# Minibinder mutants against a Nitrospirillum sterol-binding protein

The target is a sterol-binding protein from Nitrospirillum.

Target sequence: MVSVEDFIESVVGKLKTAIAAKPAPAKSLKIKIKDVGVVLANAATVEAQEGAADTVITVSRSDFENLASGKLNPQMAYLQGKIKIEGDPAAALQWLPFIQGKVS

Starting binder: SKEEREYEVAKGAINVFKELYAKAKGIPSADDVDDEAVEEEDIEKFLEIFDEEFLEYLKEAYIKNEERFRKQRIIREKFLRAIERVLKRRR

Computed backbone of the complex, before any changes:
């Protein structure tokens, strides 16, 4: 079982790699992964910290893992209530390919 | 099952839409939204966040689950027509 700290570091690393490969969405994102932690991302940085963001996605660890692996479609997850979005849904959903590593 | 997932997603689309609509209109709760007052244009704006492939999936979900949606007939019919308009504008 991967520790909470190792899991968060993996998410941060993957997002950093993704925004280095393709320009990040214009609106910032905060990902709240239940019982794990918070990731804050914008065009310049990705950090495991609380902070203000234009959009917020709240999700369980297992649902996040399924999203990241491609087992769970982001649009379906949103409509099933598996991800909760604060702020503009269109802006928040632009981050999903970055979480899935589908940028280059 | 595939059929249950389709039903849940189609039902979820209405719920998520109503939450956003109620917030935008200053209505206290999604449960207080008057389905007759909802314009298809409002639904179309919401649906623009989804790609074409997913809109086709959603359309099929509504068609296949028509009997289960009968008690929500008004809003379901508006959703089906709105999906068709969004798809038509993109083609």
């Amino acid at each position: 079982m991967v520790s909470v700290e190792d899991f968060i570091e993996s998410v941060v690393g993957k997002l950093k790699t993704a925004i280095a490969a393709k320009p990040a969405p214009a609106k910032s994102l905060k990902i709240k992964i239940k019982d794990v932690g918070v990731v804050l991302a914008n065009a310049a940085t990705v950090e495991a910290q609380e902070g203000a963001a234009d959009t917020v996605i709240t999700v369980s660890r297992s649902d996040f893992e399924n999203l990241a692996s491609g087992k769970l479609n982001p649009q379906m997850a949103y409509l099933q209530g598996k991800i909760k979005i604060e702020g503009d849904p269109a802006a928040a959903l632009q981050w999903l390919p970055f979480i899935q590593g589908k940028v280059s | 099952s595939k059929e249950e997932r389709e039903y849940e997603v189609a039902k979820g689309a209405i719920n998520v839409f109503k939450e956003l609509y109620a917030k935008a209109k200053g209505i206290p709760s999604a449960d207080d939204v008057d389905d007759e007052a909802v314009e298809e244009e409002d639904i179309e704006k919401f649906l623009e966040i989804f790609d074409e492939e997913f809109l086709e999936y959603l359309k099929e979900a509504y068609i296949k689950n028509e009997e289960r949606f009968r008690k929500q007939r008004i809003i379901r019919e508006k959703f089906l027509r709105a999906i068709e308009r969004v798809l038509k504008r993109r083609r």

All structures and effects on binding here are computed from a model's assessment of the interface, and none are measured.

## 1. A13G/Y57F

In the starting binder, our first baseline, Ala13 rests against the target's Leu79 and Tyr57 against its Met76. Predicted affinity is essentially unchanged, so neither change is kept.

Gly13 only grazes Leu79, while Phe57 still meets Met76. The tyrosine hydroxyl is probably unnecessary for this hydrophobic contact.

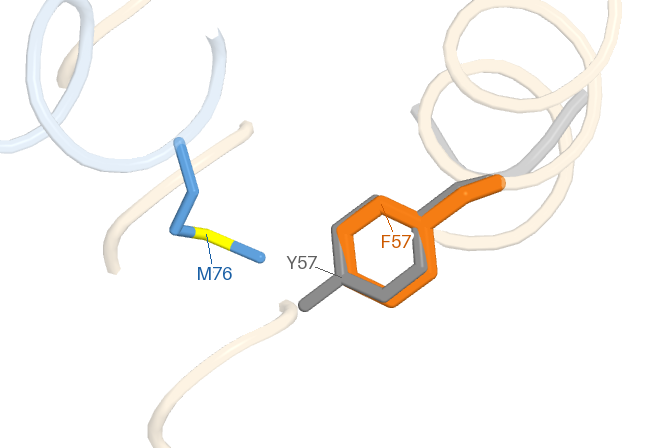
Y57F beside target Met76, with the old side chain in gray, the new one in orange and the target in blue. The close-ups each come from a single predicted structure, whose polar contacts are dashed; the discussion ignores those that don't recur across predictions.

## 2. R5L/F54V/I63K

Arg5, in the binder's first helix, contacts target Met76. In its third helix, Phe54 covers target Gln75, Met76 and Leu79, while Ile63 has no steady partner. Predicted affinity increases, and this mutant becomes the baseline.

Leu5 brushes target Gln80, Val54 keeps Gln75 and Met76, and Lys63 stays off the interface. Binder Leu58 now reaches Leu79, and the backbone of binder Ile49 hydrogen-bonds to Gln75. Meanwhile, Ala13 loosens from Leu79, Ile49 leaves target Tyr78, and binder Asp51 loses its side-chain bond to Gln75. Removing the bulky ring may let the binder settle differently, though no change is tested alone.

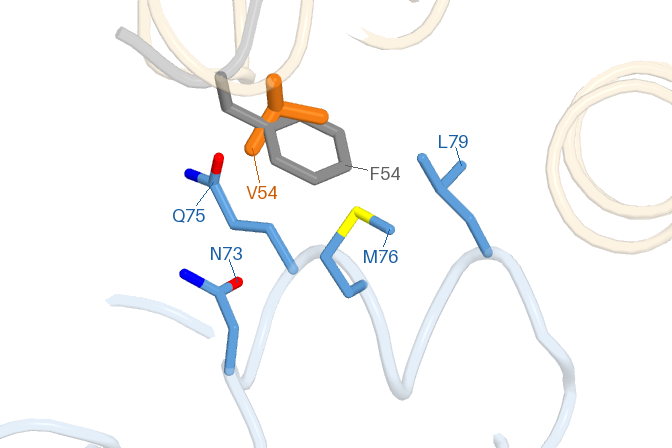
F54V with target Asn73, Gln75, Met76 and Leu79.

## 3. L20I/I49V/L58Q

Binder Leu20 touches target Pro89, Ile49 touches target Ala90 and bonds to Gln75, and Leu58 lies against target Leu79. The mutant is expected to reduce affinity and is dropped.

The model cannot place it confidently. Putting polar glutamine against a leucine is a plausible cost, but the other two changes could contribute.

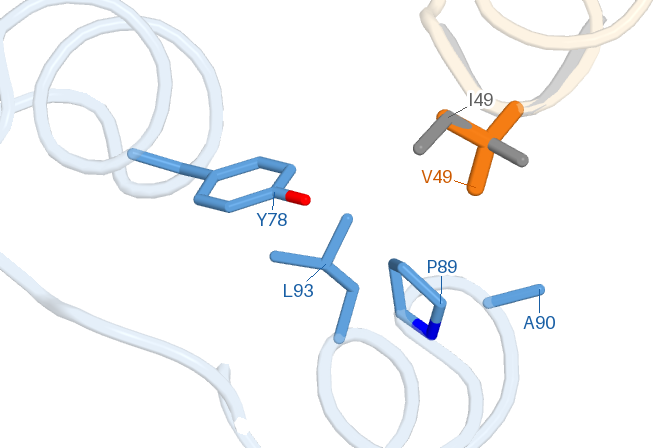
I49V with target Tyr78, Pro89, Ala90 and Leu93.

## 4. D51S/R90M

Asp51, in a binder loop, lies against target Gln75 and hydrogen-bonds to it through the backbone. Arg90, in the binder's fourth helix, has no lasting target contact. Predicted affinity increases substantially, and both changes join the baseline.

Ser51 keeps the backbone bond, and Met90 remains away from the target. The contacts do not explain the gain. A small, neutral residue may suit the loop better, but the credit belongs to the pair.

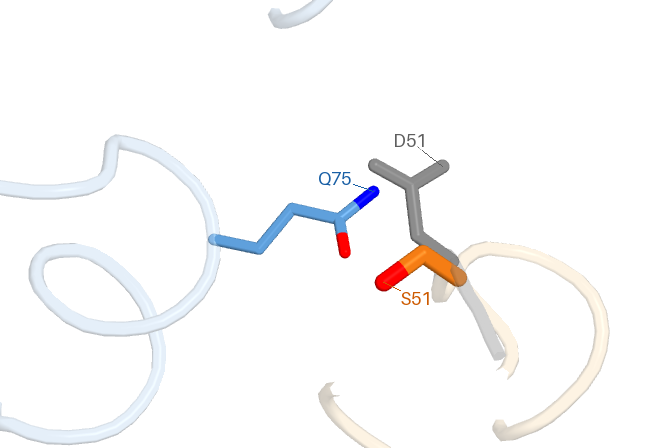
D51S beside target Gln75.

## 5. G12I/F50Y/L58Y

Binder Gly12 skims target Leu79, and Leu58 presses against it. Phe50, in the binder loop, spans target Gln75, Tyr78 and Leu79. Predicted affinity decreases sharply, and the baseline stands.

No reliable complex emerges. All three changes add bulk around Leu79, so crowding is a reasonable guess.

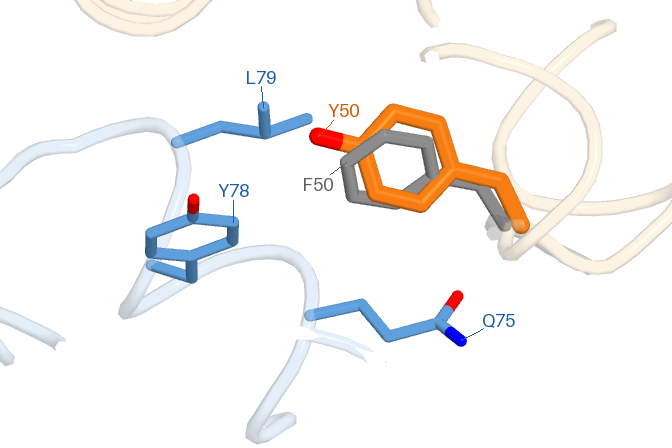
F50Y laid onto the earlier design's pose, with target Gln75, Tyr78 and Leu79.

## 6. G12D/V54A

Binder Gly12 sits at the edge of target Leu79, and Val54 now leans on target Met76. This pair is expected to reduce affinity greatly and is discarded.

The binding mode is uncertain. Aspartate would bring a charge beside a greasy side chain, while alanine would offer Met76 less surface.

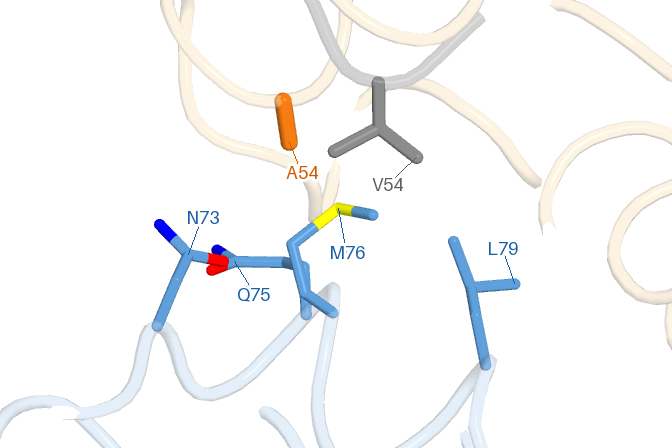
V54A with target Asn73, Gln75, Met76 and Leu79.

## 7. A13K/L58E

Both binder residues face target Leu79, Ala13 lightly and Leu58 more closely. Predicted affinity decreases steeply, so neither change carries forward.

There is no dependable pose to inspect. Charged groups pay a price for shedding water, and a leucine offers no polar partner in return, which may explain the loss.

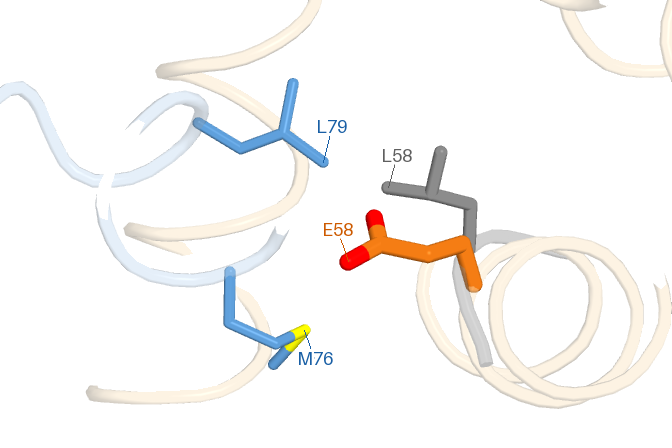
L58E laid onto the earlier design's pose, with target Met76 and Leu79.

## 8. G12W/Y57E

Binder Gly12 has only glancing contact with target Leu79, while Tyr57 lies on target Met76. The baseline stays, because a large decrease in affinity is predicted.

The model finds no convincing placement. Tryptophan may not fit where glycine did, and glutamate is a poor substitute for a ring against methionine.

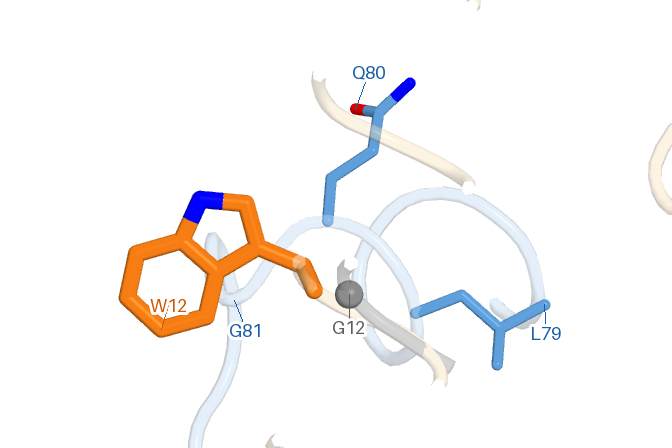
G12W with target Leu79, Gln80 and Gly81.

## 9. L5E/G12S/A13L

• • • •

◆ Task goal
Gather up the lines containing the word "sterol" from these records and copy them.

◆ Answer
# Minibinder mutants against a Nitrospirillum sterol-binding protein
The target is a sterol-binding protein from Nitrospirillum.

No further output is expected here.